Objective Compared with conventional welding repair methods, laser cladding, an advanced surface modification technology, uses nonequilibrium processing conditions, such as rapid heating and cooling, to fabricate similar alloy compositions on the surface of high-strength steel components. The coating can exhibit refined grains and high dislocation density to achieve high strength and ductility of the repair zone. Therefore, it is a potential for the laser repair of high-strength steel surfaces. Traditional welding methods are used to repair high-strength steel using multilayer and multipass repair welding. Multiple welding thermal cycles induce coarse grains in the heat-affected zone (HAZ), which can lead to significant embrittlement and poor impact toughness of the high-strength steel substrate.
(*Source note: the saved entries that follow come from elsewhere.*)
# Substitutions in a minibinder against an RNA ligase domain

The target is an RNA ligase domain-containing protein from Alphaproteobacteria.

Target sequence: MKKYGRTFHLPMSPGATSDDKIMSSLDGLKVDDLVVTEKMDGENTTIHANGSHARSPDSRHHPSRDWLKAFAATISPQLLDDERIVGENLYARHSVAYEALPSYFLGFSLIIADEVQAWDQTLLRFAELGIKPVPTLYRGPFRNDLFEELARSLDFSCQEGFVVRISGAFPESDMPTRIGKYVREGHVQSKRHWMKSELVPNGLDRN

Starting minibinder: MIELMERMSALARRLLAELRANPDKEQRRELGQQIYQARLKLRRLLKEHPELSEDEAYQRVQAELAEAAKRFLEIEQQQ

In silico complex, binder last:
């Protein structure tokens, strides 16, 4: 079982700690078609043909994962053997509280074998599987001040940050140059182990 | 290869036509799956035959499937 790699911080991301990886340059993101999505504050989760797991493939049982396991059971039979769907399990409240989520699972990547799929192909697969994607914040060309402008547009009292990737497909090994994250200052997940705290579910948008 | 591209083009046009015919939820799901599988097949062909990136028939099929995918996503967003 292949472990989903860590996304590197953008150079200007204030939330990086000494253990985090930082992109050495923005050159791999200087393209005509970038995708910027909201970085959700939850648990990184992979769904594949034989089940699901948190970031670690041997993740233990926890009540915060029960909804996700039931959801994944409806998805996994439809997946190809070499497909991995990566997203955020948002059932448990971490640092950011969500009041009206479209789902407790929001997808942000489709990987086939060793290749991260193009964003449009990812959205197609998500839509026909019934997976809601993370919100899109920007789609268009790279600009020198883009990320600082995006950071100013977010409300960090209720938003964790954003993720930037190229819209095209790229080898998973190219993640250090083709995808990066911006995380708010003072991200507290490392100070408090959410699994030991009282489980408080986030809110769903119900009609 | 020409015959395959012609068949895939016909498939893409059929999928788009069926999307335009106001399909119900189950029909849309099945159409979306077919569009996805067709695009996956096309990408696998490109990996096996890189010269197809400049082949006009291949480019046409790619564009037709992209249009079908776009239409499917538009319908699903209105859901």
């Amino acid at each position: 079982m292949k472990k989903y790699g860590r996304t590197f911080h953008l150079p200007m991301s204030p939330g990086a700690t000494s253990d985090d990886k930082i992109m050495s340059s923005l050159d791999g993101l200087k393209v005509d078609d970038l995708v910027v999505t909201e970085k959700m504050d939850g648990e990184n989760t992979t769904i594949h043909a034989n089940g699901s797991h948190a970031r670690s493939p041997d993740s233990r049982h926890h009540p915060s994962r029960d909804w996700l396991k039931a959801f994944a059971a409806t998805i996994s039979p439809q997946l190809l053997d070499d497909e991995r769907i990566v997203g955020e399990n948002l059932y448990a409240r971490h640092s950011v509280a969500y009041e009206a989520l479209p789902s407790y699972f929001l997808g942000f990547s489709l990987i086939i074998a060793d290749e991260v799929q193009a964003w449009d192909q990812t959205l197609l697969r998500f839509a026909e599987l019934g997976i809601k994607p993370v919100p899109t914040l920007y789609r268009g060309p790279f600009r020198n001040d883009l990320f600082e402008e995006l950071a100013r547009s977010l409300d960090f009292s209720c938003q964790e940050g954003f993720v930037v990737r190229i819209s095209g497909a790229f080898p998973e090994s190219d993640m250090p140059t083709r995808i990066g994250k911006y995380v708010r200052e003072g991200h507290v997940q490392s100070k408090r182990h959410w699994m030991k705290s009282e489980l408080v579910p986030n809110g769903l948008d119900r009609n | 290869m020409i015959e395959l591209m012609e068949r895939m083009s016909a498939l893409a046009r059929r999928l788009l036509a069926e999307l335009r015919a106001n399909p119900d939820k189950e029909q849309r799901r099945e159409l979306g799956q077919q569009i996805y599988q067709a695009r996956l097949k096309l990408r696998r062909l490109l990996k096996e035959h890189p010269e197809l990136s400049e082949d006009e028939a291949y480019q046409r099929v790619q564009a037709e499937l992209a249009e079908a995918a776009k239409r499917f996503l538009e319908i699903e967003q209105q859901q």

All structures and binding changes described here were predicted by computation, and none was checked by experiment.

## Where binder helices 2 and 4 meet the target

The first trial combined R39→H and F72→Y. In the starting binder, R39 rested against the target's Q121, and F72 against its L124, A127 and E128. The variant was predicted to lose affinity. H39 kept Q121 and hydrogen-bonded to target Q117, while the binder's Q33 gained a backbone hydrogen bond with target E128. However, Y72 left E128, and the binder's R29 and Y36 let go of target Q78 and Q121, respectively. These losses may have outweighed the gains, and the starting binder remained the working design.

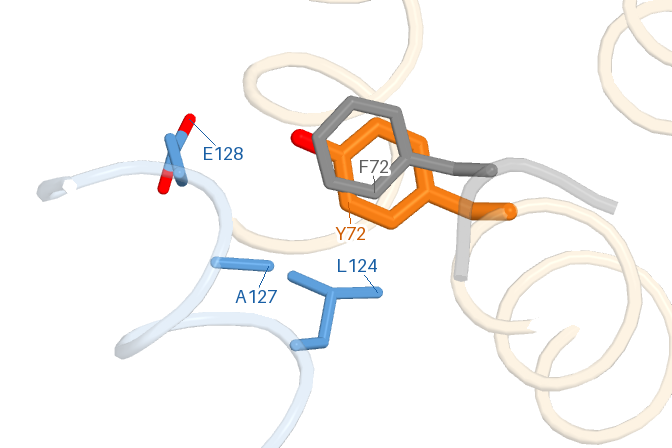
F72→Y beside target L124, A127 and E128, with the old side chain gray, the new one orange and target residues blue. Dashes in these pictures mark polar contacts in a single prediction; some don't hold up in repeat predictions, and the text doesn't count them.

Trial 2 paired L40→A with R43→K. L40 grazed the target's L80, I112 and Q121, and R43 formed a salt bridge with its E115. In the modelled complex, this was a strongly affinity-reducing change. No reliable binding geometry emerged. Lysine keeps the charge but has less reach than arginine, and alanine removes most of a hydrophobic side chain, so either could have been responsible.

Similar to traditional welding, the multilayer and multipass thermal cycles in laser cladding can have multiple tempering effects on the substrate hardened zone, which can lead to grain coarsening and strength softening of the substrate in HAZ. For the multilayer and multipass laser repair of high-strength steel components, in addition to the effective control of the microstructure and performance of the cladding layer, the softening problem of HAZ in the high-strength substrate and the deterioration of mechanical properties (i.e., low strength and poor elongation) must be overcome. Therefore, in this study, the variation trends of the microstructure evolution and mechanical properties of HAZ in the 30CrMnSiNi2A substrate were shown to be beneficial in controlling the strength and ductility of the repaired high-strength steel parts.

Methods Multilayer laser cladding 30CrMnSiA powders were processed on thick 30CrMnSiNi2A steel plates with geometric sizes of 120 mm×60 mm×10 mm using the 8-kW semiconductor laser (Laserline LDF-8000-60). The laser cladding parameters were as follows: 2100-W laser power, 7.3-mm beam diameter, 9-mm/s laser scanning speed, 10-g/min powder feed rate, 10-L/min powder feed gas flow, 20-L/min coaxial shielding gas flow, and 0.3-mm single clad layer. The substrates were separately cladded using 1--8 layers, and the samples were retained in the air-cooling state. The microstructure was characterized using the Zeiss-AxioCam MRc5 optical microscope and TESCAN-LYRA3 scanning electron microscope. The microhardness was characterized using the Zwick/Roell ZHμ Vickers microhardness tester with 0.5-kgf load and 15-s holding time. To investigate the mechanical properties of HAZ subjected to different laser thermal cycles, the cladding coating was cut off, and the hardened layer and tempered zone of the substrate were retained. Tensile and impact samples were prepared using the Zwick/Roell Z100 tensile testing machine and 300 J impact testing machine.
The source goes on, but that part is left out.